The reliability of the power distribution network is an important issue, especially for the old networks that were first setup nearly a century ago. Gross et al. [71] develop a support vector machine–based model to rate the feeder lines in New York City for their reliability and identify the ones that need maintenance or replacement.

Morais et al. [26] present a good survey of 13 research articles on data mining for power systems for various purposes such as fault classification and location, detection and diagnosis of transient faults, power quality detection for power system disturbances. Similarly, Mori [72] provides a list of 42 research papers on various applications of data mining for power systems.

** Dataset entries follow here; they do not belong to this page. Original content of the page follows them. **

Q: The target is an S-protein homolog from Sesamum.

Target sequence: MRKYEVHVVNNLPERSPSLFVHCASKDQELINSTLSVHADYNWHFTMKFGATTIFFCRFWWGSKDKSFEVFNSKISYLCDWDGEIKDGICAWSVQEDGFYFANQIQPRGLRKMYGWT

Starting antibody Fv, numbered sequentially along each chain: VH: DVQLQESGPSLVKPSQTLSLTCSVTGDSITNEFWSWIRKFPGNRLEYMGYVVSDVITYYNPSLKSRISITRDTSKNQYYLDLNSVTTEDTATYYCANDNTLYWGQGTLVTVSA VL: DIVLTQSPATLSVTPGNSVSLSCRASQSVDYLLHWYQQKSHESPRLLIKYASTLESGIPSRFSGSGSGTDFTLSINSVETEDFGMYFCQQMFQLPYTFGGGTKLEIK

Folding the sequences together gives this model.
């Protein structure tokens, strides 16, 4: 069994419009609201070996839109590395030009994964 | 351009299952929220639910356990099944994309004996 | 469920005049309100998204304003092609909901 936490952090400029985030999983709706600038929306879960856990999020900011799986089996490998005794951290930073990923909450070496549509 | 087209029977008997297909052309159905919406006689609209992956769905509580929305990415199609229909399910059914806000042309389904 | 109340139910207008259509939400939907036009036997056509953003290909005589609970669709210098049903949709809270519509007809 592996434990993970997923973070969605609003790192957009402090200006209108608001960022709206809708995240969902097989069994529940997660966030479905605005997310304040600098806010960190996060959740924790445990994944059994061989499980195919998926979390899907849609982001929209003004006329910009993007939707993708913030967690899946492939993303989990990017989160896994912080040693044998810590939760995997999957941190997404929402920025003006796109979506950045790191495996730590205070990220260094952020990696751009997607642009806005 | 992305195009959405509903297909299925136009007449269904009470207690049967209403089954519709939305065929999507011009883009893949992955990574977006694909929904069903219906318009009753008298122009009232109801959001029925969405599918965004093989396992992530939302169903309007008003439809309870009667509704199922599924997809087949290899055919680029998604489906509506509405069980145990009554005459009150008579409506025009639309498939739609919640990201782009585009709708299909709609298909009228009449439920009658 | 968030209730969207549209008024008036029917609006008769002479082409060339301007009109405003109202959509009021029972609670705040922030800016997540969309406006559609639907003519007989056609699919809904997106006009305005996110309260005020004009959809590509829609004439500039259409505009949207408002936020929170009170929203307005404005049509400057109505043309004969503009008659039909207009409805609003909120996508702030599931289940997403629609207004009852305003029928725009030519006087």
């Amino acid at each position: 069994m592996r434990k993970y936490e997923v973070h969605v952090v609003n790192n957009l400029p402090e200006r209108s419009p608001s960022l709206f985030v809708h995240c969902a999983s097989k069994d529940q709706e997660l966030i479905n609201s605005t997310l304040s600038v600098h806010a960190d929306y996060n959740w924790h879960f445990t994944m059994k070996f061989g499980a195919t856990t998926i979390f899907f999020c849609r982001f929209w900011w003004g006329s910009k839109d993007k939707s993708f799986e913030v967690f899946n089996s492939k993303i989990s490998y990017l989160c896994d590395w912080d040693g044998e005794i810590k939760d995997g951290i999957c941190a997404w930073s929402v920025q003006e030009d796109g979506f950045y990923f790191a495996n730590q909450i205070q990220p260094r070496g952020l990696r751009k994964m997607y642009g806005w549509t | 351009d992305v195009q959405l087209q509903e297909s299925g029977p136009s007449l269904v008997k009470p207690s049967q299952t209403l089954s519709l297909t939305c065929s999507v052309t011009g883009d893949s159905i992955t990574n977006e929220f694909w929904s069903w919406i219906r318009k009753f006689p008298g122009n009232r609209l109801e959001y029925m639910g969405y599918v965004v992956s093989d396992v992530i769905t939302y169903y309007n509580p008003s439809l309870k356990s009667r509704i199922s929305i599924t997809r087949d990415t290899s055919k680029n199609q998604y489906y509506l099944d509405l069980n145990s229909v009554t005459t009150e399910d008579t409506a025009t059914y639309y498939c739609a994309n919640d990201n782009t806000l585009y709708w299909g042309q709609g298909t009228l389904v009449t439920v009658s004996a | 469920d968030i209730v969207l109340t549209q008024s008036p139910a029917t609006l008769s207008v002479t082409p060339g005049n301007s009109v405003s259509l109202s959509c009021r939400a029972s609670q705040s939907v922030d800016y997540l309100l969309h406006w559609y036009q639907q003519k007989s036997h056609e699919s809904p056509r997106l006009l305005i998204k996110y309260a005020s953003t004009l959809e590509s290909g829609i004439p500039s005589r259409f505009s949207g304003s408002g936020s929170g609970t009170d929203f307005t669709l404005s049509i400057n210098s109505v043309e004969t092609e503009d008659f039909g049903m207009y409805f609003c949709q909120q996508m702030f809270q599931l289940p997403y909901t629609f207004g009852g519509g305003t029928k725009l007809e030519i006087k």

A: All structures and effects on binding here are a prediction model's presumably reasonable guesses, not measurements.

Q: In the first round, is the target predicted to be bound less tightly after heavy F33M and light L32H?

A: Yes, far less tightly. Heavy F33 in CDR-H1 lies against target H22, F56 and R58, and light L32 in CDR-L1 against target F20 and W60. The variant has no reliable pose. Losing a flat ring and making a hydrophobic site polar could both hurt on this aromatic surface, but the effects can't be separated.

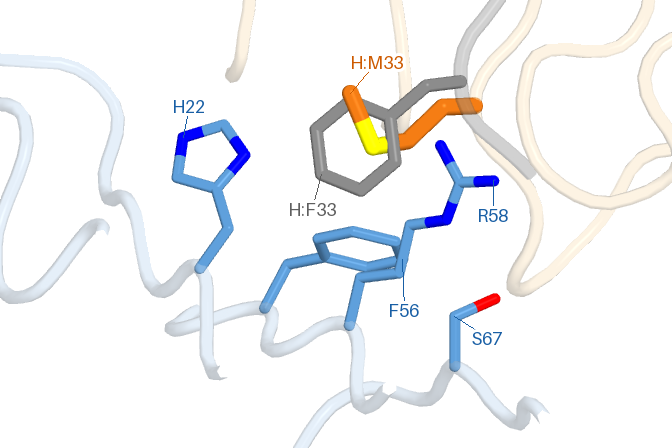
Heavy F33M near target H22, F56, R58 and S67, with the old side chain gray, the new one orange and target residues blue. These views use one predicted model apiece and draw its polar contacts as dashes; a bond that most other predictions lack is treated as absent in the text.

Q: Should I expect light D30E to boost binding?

Apart from the physical power system, the logical energy market draws much attention recently, especially after its deregulation. Price forecasting is an indispensable tool for both the energy wholesaler and the retailer in such a market. Arenas-Martinez et al. [73] present a price forecasting model using local sequence patterns, while Neupane et al. [74] tackle price forecasting by means of artificial neural networks.

7.3.4 Data Mining for Utilization

At the power utilization (demand) side, load forecasting for large commercial and residential buildings plays a crucial role. Building load forecasting is an integral part of a building management system. It enables the building operator to plan ahead, shave loads if required, and carry out fault identification and diagnosis in the building’s electrical system if necessary. Fernandez et al. [75] present a study on building load forecasting using autoregressive model, polynomial model, neural network, and support vector machine. Edwards et al. [76] compare the performance of seven machine learning/data mining methods for load forecasting in buildings.

Customer profiling is also related to the demand-side load forecasting task mentioned above. It is useful both for customer behavior prediction for appliance scheduling automation and for dynamic pricing of electricity to suit individual customers’ usage patterns. Proposed research works for customer profiling using data mining techniques include [77, 78], and [79].

Finally, security is one of the major concerns for the smart grid’s deployment at the customer side [80]. To partially address this problem, Faisal et al. [81] present an intrusion detection system for advance metering infrastructure (AMI) using data stream mining methods. Fatemieh et al. [82] apply classification techniques to improve the attack resilience of TV spectrum data fusion for AMI communications.

7.4 Conclusion

Database systems are one of the keystones of the ICT infrastructure that provides smartness to the smart gird. In this chapter, we have discussed both the conventional and the state-of-the-art database system technologies regarding database management and data mining and their applications to the smart grid. We hope our chapter to be useful as a reference material for both the researchers and the practitioners of the smart grid.